(About this task) Your task is to gather the lines below that hold the string "blue".

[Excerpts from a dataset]

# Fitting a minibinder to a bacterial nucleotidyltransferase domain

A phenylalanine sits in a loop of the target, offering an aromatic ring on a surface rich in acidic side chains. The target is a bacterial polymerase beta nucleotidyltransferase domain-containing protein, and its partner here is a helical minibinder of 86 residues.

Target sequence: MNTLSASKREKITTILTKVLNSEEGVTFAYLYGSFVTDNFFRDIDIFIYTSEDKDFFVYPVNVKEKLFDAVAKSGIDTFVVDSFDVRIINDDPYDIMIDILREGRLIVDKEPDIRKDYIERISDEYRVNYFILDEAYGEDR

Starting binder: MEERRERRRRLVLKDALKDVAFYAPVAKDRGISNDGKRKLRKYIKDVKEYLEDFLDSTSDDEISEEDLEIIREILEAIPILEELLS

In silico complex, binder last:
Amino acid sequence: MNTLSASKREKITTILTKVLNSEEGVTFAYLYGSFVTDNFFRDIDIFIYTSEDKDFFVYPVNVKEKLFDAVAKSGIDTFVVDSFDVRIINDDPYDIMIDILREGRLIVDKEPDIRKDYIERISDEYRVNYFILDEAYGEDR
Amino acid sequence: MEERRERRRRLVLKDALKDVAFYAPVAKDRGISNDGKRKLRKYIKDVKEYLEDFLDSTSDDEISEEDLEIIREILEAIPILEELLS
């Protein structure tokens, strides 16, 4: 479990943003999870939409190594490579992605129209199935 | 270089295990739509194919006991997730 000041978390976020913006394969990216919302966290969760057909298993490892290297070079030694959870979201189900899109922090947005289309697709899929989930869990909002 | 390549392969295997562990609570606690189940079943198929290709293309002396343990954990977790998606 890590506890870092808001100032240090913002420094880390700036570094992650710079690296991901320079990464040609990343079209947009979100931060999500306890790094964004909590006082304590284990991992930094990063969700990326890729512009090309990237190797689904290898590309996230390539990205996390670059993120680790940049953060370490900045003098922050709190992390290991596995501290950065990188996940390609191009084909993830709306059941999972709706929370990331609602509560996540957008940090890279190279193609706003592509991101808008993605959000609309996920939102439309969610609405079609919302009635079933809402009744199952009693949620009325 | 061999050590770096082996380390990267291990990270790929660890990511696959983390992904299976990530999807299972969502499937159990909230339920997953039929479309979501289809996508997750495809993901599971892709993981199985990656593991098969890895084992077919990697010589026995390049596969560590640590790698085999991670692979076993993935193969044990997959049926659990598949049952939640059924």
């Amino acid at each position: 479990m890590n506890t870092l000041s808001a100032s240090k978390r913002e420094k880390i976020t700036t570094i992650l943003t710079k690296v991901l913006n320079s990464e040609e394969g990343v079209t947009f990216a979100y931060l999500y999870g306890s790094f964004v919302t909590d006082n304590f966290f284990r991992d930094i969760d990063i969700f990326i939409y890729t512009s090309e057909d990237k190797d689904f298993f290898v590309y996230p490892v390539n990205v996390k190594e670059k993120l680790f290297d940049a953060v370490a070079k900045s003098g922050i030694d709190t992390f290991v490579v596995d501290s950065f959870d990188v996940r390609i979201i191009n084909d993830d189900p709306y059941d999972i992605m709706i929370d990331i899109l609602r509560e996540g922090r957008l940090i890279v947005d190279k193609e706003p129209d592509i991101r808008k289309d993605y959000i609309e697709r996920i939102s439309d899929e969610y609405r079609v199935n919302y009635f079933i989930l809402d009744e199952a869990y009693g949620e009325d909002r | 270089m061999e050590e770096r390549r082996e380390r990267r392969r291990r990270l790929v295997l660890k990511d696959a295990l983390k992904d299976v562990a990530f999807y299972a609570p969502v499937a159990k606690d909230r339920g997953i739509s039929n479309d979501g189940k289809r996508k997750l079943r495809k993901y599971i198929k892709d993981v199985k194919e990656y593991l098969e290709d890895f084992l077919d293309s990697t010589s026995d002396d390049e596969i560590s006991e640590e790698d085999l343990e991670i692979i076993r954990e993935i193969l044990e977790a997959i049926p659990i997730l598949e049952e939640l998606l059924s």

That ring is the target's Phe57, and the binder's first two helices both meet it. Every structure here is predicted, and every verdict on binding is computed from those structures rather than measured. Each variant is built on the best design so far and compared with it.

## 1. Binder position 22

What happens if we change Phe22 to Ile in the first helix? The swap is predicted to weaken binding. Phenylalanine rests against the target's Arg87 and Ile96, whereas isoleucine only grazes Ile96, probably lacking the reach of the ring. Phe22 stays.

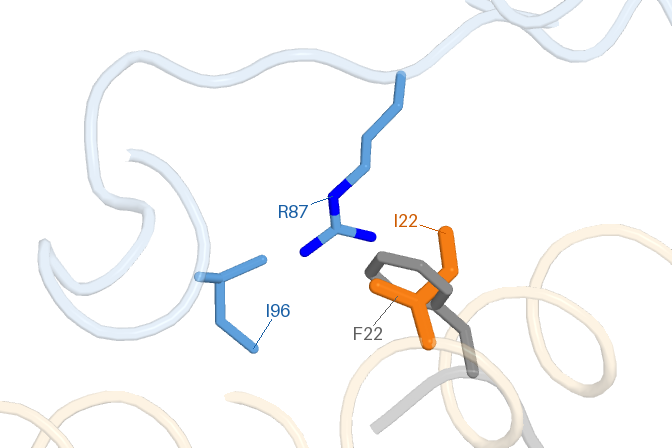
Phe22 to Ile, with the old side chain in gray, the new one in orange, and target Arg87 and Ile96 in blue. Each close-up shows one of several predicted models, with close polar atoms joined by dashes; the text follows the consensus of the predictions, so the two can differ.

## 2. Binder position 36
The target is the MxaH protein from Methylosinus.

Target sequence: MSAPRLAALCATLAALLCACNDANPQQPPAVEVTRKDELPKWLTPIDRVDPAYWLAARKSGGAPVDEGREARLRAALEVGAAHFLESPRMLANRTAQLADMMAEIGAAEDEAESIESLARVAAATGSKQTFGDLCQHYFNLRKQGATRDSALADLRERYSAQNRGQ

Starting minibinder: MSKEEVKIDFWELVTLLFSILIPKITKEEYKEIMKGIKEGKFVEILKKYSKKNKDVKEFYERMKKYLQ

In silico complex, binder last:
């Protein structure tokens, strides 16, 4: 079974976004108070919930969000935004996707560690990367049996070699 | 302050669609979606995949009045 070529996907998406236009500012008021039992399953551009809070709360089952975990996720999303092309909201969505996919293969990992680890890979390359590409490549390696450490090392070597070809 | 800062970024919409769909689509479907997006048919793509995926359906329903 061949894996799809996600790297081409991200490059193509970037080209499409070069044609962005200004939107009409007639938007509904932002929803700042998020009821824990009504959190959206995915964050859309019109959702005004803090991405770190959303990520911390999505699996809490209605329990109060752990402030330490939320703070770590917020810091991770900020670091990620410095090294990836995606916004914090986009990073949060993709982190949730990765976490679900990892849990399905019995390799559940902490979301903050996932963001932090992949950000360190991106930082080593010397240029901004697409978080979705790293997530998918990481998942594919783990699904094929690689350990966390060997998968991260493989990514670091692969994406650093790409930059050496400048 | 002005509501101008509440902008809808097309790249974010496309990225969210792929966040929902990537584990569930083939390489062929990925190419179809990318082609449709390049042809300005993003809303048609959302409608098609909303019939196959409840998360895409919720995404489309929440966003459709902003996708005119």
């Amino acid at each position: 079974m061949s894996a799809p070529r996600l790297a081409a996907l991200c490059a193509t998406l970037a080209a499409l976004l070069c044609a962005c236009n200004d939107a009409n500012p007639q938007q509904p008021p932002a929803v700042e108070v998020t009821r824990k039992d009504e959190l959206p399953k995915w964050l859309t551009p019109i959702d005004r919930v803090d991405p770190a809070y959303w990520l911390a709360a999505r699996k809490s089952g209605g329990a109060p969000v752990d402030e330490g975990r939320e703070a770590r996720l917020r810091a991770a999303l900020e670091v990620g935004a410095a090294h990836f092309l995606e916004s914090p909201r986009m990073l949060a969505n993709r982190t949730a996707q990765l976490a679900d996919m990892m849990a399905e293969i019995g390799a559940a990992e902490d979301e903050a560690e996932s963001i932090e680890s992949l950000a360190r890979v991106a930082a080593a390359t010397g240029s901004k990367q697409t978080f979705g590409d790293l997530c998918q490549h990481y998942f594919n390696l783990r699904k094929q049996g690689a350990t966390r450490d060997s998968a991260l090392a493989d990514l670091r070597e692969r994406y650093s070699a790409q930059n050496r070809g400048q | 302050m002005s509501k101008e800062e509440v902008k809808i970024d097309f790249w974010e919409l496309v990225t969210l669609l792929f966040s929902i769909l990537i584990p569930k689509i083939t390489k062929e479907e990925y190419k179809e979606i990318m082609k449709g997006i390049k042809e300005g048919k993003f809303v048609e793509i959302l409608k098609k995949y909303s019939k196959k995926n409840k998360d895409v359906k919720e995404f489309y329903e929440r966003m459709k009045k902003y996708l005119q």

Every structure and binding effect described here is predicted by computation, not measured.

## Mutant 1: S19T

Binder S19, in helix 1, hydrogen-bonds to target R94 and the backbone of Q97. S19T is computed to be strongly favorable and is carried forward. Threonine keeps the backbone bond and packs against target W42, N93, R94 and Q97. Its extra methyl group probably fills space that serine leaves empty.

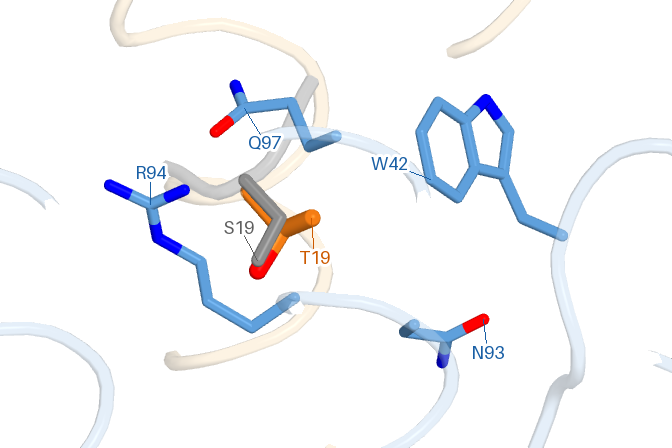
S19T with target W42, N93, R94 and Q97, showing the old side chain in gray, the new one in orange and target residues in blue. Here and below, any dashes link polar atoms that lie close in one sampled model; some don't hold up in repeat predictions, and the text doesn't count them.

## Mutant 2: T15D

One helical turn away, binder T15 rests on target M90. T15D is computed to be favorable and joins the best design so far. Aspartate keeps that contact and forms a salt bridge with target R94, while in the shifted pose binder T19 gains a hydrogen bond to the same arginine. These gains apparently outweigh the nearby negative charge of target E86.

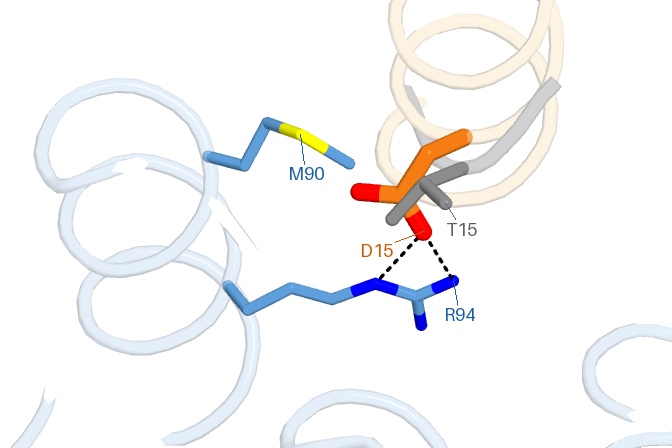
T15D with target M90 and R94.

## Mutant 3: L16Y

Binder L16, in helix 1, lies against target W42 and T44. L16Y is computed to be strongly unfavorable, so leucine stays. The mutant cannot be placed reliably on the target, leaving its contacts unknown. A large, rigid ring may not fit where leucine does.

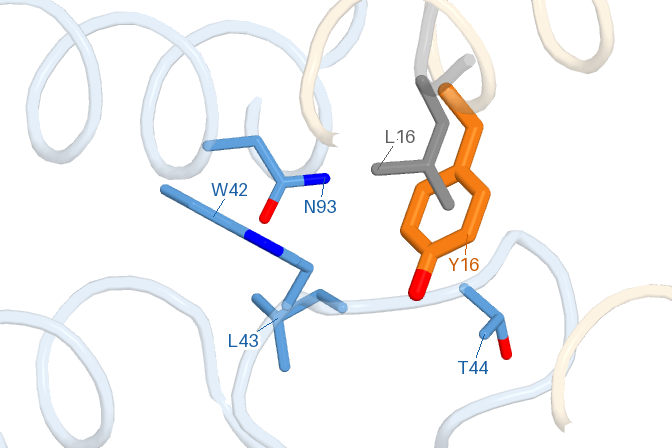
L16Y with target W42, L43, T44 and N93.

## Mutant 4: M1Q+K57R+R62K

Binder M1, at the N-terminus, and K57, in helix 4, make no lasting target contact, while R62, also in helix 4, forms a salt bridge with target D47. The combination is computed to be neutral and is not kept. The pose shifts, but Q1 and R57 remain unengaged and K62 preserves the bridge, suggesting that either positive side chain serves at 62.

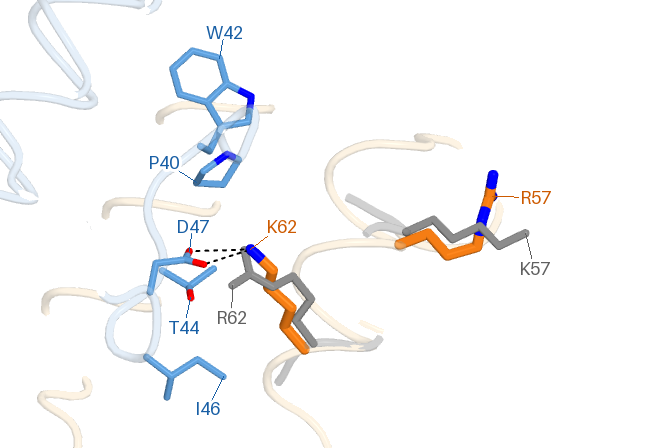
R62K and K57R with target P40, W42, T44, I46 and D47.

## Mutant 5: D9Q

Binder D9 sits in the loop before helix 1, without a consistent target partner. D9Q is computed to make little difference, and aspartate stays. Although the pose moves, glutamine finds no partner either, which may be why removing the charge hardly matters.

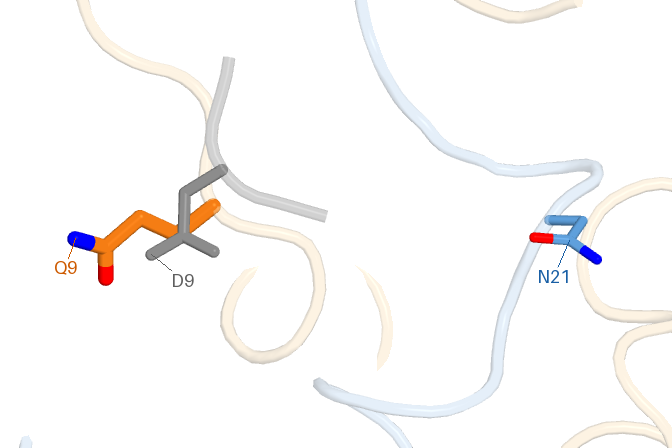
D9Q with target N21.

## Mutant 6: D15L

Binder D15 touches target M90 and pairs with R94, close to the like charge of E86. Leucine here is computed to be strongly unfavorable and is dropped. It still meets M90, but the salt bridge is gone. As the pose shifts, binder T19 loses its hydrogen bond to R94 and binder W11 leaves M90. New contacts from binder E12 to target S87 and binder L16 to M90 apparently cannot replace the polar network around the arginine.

(Solution to this task)
Phe22 to Ile, with the old side chain in gray, the new one in orange, and target Arg87 and Ile96 in blue. Each close-up shows one of several predicted models, with close polar atoms joined by dashes; the text follows the consensus of the predictions, so the two can differ.
S19T with target W42, N93, R94 and Q97, showing the old side chain in gray, the new one in orange and target residues in blue. Here and below, any dashes link polar atoms that lie close in one sampled model; some don't hold up in repeat predictions, and the text doesn't count them.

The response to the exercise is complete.